L'Olympique de Marseille ne s'en sort décidément pas. Que ce soit au niveau national ou sur la scène européenne, le club phocéen est régulièrement épinglé pour le comportement de certains de ses supporters. Et l'incident survenu vendredi, à l'occasion de la réception de Lille (1-2), ne va très certainement pas rester sans suites. Au cours de la deuxième période, un pétard jeté depuis la tribune Ganay a explosé sur la pelouse, non loin de l'endroit où se trouvaient Jordan Amavi et Kevin Strootman. L'arbitre a alors indiqué la direction des vestiaires aux vingt-deux acteurs. L'incertitude s'est mise à planer dans les travées de l'Orange Vélodrome : la rencontre reprendra-t-elle ou va-t-elle être définitivement arrêtée ? Après une quarantaine de minutes d'attente, Olympiens et Nordistes sont revenus sur le terrain et la partie a pu aller jusqu'à son terme.

Le précédent Saint-Symphorien

Le fait que le match ait pu reprendre - et se poursuivre sans autre anicroche - représente déjà une « bonne nouvelle » pour l'OM. Ainsi, les Olympiens ne s'exposent pas à une défaite sur tapis vert, sort qu'avait connu Bastia après un envahissement du terrain contre Lyon en avril 2017. Quelques mois plus tôt, en décembre 2016 l'affiche entre Metz et Lyon avait d'ailleurs été suspendue suite à un jet de pétard derrière le but d'Anthony Lopes. Une situation qui fait penser à celle vécue ce vendredi... Sauf qu'il n'y avait pas eu de reprise de la rencontre à Saint-Symphorien, les conditions de sécurité n'ayant pas été reconnues comme étant suffisantes. Verdict : un match rejoué à huis clos et un retrait de deux points pour les Messins (cette dernière sanction avait été réduite à trois points avec sursis après appel).

Une amende et du huis clos partiel pour l'OM ?

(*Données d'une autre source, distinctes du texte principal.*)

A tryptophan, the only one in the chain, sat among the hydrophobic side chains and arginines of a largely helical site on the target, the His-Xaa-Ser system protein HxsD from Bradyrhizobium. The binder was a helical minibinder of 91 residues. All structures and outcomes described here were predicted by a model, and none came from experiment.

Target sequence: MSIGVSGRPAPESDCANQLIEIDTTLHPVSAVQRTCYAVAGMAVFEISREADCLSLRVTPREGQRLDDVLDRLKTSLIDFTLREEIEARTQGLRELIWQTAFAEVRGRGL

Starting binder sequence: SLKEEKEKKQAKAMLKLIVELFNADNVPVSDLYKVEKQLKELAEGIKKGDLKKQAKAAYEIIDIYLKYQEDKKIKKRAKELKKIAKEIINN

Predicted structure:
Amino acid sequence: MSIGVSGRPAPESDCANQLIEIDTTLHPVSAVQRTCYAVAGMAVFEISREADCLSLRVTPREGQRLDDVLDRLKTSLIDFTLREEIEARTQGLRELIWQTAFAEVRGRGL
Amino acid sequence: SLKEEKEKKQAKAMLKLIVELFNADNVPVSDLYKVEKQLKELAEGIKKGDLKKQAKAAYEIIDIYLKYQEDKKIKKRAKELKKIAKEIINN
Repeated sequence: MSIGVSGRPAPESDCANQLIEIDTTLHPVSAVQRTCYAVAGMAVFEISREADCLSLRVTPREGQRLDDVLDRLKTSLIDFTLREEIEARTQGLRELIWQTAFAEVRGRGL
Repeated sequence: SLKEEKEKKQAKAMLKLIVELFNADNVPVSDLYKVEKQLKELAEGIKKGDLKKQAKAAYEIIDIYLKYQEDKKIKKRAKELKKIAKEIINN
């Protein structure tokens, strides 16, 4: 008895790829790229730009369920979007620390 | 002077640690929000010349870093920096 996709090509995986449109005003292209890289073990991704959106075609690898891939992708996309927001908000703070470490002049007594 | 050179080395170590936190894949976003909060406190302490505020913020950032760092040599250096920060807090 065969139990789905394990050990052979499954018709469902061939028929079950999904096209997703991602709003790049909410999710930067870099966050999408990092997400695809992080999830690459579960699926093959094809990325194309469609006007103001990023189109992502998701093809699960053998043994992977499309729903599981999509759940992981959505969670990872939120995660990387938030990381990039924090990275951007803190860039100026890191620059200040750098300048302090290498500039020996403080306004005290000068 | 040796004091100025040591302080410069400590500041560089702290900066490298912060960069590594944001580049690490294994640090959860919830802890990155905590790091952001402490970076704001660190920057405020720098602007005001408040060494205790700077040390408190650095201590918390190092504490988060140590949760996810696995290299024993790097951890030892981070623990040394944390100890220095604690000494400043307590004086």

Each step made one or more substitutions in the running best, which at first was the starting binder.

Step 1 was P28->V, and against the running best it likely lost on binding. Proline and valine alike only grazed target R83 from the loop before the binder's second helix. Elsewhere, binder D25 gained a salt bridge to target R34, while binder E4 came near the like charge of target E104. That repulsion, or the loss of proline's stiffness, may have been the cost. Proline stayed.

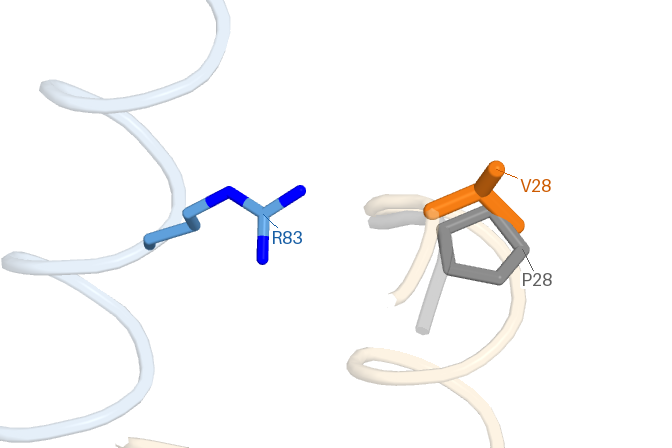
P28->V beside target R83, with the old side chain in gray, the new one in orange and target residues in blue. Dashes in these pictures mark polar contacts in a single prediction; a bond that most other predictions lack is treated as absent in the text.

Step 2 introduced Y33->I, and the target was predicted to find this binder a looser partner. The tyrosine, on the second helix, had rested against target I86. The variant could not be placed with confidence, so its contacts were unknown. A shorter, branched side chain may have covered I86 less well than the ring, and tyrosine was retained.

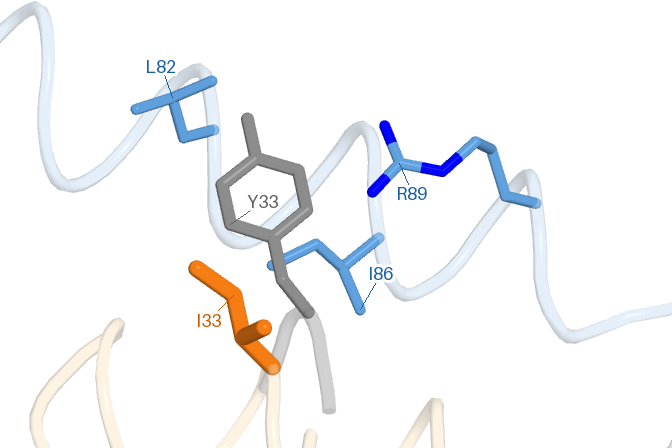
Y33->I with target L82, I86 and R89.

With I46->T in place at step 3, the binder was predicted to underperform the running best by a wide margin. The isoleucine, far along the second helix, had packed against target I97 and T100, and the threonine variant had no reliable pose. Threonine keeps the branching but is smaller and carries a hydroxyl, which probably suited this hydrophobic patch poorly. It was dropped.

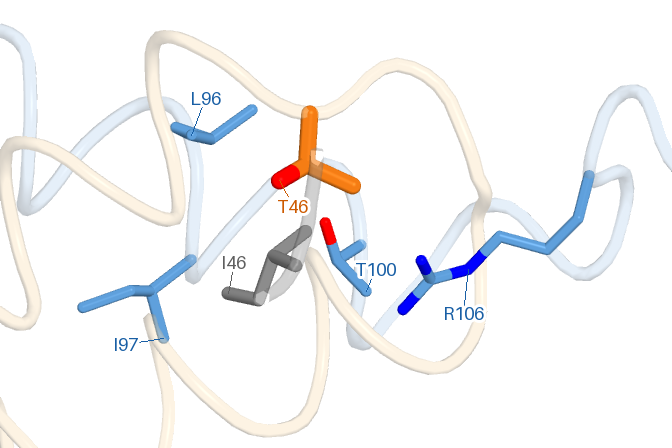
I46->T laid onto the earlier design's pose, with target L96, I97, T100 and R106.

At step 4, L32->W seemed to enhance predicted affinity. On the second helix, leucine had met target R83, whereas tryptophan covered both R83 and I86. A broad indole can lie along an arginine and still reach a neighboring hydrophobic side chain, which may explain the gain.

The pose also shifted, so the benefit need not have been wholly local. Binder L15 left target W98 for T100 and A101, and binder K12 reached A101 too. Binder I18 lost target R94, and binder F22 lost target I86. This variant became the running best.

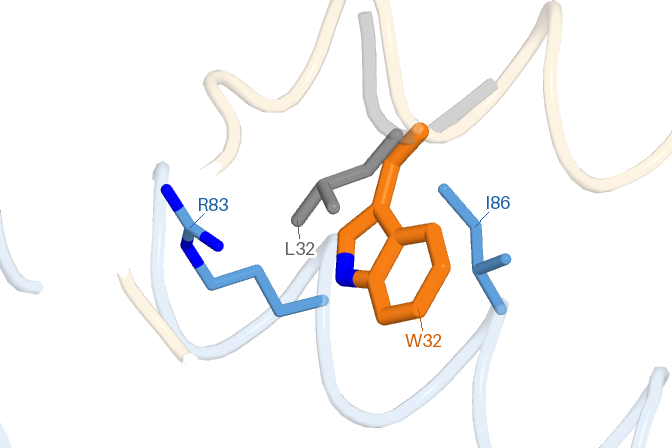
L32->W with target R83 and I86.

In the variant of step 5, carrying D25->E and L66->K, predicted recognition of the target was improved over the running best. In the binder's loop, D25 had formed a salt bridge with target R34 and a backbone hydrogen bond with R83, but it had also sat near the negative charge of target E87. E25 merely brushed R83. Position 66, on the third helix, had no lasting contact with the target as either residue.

Si l'on s'en tient au passé récent, c'est le Saint-Etienne - Lyon de novembre 2017 (0-5) qui semble être le cas le plus comparable au Marseille - Lille de vendredi soir. Après la fameuse célébration polémique de Nabil Fekir, plusieurs supporters stéphanois avaient fait irruption sur la pelouse. Interrompu de longues minutes durant, le match avait finalement pu se terminer ce soir-là. Mais l'addition avait été salée pour les Verts, contraints de verser 5 000 euros d'amende (dont 2 500 euros par révocation de sursis pour déploiement de banderoles) et, surtout, sanctionnés de deux huis clos partiels. Les Ciel et Blanc seront-ils, en raison du passif de leurs supporters en termes d'incidents, plus sévèrement punis encore ? La commission de discipline de la LFP (qui se réunit tous les mercredis) apportera prochainement une réponse à cette question.